Exercise:
Keep only the lines that hold the string "MKRQRLDKIDRLIQRELARIVREDLKDPRLGFVTITRVETTADLNYAKVHVGCIGDRHQAKQSLLALESAKRFLRGELGEAVDLRHTPELQFVEDRSAEKAIAVTHLIDEVVKERPGE", filtering out the rest of the entries below.

Data for review:
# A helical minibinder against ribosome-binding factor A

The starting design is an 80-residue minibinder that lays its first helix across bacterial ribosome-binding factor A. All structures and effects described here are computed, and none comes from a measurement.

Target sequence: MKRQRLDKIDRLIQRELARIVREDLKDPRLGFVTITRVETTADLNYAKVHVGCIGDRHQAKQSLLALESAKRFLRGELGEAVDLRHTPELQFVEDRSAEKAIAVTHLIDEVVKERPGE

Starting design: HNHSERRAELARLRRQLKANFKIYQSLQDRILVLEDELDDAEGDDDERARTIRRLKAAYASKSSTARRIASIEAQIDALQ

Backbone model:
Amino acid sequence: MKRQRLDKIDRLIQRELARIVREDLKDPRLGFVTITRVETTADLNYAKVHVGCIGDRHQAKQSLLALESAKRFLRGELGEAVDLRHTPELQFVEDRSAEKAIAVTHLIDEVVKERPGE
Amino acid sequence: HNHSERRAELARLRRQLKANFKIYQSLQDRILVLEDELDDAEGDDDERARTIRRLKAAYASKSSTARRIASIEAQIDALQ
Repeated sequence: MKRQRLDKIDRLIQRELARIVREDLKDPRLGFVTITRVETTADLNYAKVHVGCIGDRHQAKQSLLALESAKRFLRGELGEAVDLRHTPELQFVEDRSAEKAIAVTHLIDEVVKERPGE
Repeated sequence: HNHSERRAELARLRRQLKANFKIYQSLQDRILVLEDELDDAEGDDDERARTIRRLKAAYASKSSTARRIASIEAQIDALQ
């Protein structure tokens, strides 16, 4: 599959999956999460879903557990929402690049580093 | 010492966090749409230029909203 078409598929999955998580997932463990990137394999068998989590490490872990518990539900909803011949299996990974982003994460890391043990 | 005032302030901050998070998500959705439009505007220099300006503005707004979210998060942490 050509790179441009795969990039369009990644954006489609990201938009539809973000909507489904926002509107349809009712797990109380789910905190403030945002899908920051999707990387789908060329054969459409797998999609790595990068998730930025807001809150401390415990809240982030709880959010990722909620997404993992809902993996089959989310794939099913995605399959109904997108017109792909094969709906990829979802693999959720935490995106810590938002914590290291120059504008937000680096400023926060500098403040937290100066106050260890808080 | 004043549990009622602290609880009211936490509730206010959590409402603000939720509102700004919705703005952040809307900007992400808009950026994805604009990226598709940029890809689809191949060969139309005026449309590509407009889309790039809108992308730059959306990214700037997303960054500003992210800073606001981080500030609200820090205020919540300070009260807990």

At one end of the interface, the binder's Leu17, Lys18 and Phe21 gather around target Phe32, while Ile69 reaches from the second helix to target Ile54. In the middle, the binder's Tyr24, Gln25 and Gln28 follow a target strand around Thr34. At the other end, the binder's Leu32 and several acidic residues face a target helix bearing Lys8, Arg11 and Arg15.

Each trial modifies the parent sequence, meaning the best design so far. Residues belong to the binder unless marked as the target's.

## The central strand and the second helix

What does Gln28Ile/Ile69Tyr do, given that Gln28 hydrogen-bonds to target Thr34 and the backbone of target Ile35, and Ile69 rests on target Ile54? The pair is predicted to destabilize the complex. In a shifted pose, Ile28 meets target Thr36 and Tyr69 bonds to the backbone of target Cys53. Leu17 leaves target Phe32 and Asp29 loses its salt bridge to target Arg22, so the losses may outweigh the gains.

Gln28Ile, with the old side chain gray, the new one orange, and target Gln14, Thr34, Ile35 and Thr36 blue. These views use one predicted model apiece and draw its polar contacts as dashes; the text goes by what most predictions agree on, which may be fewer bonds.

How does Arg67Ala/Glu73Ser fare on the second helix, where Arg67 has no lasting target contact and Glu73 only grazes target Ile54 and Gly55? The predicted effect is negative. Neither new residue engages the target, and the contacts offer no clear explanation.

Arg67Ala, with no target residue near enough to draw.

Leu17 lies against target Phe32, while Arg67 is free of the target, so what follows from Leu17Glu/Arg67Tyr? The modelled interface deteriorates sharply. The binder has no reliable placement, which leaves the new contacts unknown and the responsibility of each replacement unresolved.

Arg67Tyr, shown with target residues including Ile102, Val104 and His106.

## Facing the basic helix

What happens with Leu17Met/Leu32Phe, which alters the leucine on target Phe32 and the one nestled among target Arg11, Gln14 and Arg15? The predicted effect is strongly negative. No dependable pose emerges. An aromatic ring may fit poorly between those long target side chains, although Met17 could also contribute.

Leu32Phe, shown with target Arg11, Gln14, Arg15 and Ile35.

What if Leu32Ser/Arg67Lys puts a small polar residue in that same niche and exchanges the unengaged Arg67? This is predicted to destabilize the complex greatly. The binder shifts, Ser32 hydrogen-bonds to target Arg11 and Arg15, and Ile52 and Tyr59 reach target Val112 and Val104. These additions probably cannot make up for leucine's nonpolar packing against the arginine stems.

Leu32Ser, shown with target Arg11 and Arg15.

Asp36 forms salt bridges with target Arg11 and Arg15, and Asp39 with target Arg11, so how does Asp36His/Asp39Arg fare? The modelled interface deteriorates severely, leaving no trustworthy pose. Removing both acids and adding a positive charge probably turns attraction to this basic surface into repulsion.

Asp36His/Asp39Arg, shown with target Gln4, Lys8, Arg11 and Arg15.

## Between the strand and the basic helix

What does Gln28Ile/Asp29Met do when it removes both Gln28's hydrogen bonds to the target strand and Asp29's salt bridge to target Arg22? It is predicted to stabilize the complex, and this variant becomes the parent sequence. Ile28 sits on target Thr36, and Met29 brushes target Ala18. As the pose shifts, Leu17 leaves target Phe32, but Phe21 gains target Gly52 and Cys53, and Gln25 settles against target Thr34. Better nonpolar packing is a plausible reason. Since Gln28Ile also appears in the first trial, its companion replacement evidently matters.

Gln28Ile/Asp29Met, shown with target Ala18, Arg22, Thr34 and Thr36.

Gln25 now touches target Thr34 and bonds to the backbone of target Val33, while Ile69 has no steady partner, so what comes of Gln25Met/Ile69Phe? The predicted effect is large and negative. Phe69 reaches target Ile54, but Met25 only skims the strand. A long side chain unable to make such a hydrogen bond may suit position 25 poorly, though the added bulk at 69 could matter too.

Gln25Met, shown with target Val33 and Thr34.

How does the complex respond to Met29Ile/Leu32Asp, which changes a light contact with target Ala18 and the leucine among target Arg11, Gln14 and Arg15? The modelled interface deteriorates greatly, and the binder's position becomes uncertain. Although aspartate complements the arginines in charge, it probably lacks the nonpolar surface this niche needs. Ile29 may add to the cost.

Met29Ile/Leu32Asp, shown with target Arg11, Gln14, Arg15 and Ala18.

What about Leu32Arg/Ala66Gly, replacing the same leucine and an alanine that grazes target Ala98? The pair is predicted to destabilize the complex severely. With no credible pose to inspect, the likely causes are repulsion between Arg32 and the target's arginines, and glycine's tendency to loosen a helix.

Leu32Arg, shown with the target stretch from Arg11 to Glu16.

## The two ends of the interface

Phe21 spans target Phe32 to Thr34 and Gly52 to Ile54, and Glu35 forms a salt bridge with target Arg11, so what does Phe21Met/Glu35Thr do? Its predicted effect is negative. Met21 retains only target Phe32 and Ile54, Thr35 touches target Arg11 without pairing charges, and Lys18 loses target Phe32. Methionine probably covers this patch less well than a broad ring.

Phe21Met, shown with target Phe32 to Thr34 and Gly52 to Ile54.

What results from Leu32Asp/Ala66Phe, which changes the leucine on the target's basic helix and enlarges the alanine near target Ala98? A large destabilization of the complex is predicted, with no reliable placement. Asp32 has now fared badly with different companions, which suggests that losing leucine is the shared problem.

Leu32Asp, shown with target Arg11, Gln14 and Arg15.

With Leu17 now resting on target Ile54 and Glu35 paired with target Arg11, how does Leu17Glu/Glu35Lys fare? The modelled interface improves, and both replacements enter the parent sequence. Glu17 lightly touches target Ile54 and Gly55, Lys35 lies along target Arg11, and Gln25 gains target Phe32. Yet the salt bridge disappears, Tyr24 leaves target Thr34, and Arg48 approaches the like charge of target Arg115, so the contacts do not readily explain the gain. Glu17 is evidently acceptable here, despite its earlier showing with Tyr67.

Reply to the exercise:
Target sequence: MKRQRLDKIDRLIQRELARIVREDLKDPRLGFVTITRVETTADLNYAKVHVGCIGDRHQAKQSLLALESAKRFLRGELGEAVDLRHTPELQFVEDRSAEKAIAVTHLIDEVVKERPGE
Amino acid sequence: MKRQRLDKIDRLIQRELARIVREDLKDPRLGFVTITRVETTADLNYAKVHVGCIGDRHQAKQSLLALESAKRFLRGELGEAVDLRHTPELQFVEDRSAEKAIAVTHLIDEVVKERPGE
Repeated sequence: MKRQRLDKIDRLIQRELARIVREDLKDPRLGFVTITRVETTADLNYAKVHVGCIGDRHQAKQSLLALESAKRFLRGELGEAVDLRHTPELQFVEDRSAEKAIAVTHLIDEVVKERPGE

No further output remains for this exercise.